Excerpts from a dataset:
╔══

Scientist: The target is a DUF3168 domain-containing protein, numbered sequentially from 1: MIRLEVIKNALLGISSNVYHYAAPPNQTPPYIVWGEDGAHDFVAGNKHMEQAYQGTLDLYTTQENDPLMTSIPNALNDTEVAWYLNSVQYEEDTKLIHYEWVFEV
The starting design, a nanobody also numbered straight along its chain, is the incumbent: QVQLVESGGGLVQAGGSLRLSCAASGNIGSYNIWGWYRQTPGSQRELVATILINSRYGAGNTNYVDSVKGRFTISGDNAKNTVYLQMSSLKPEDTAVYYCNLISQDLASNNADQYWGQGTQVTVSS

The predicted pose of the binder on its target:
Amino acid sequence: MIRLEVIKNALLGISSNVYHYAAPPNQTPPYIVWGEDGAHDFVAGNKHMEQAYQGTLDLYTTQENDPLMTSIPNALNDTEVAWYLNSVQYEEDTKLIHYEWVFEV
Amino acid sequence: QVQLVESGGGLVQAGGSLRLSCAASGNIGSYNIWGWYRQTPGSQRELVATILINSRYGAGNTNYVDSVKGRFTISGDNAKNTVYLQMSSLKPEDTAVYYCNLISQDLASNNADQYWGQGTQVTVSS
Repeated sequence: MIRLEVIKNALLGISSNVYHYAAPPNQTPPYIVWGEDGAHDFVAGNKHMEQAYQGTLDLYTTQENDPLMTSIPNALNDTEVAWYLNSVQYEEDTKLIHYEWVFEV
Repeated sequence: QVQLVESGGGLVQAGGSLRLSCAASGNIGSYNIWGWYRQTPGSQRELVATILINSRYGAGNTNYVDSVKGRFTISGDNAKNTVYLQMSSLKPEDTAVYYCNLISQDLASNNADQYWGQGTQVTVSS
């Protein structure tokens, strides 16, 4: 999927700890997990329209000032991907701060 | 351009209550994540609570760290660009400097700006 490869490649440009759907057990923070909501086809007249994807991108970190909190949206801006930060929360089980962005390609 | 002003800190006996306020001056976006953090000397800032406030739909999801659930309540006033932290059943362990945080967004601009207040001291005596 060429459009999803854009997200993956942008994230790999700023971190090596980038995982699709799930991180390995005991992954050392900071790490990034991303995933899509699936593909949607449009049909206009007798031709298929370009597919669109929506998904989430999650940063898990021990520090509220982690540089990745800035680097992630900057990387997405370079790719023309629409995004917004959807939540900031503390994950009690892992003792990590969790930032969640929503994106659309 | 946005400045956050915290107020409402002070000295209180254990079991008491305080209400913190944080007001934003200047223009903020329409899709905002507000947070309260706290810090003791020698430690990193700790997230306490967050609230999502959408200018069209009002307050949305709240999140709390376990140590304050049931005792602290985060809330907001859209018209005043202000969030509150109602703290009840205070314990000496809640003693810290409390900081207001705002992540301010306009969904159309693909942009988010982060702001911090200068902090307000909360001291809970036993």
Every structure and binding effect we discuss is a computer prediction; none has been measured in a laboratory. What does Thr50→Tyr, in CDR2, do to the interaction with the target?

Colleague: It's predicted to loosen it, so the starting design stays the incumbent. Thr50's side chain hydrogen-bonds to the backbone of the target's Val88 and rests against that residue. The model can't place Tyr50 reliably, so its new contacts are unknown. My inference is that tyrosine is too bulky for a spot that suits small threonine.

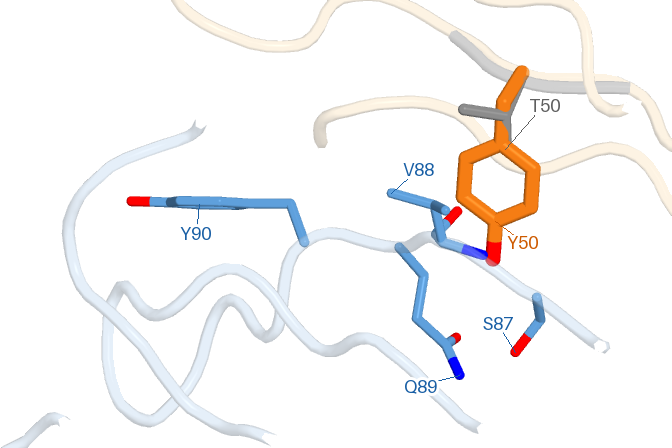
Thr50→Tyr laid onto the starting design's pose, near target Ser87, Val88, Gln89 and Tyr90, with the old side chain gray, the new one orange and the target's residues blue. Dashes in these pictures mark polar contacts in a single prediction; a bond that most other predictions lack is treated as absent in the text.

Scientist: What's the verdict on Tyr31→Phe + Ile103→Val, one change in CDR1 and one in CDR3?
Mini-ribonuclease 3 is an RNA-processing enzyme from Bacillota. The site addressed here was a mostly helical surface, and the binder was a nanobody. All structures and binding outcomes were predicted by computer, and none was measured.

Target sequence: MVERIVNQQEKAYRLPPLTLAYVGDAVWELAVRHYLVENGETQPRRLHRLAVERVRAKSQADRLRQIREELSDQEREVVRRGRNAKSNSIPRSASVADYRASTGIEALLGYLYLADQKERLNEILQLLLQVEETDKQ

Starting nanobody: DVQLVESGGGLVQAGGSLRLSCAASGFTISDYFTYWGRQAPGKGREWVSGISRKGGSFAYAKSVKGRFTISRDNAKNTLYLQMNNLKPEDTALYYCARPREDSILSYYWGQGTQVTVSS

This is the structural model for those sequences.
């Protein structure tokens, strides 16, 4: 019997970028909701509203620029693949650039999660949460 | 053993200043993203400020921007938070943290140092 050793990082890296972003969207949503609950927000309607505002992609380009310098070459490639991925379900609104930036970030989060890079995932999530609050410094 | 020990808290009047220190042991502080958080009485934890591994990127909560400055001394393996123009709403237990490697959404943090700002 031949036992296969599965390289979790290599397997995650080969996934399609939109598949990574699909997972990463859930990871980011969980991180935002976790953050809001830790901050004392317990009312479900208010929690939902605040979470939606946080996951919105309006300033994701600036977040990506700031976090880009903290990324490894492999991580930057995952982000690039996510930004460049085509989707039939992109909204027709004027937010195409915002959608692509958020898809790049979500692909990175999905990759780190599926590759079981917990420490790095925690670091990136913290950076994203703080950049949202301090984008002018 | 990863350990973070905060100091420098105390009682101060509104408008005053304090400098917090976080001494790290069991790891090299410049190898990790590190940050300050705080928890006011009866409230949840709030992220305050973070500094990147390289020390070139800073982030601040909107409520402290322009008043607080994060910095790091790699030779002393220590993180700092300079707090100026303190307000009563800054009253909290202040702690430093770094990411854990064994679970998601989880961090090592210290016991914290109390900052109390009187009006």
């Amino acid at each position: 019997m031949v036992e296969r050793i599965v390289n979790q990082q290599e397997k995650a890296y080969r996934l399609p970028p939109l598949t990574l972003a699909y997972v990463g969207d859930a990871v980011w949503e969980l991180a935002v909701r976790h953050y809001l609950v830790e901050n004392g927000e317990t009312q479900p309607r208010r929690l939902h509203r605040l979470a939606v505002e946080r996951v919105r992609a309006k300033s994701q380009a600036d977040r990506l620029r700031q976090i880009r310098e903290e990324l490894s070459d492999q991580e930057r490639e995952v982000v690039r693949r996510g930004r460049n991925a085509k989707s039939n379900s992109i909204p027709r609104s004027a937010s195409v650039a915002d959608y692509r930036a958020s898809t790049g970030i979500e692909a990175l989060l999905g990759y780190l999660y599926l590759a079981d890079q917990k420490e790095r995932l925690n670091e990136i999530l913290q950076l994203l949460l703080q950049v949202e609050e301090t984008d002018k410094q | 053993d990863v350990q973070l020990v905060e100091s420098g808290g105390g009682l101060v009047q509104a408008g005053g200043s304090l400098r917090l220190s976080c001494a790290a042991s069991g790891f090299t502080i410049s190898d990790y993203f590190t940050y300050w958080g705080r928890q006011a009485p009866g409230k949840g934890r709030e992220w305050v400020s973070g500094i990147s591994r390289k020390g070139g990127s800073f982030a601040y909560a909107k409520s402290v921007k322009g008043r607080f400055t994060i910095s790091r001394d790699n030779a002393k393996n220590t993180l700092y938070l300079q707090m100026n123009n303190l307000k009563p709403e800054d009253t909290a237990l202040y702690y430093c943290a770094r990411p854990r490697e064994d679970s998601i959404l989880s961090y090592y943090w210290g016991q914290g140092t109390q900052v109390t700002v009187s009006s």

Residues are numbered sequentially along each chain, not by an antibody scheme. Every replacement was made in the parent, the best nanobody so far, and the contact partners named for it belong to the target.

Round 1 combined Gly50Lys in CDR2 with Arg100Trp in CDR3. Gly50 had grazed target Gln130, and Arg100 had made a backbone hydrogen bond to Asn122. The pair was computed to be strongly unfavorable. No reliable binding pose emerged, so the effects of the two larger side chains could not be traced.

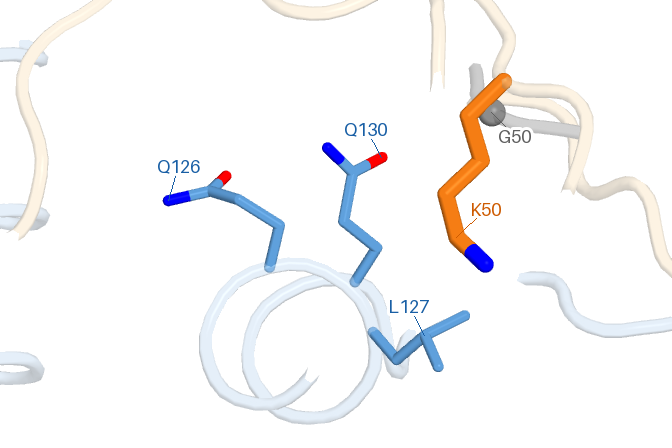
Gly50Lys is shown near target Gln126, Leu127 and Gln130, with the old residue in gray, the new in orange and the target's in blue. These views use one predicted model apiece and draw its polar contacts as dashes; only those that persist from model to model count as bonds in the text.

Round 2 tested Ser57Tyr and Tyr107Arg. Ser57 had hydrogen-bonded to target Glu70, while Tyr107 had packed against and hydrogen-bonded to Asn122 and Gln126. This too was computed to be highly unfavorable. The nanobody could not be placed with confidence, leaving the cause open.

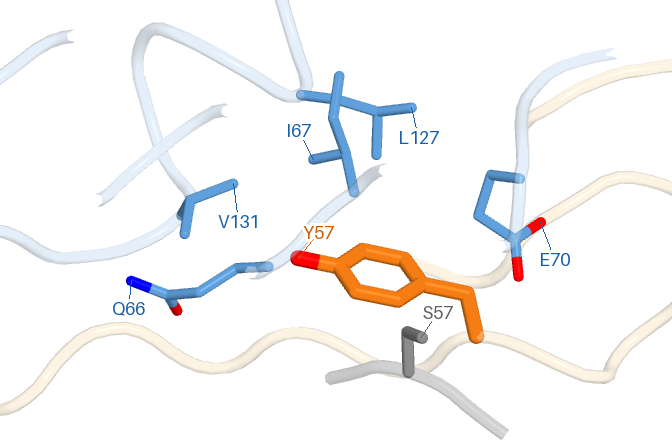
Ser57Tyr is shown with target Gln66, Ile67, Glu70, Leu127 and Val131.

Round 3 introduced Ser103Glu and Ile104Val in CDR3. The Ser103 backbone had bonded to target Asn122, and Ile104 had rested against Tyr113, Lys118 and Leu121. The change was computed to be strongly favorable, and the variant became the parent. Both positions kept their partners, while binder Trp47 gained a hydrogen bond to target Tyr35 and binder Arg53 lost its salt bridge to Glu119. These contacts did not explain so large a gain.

╚══

The task> How many of the lines in these entries hold "gray"? Report only the count.

Response box> 2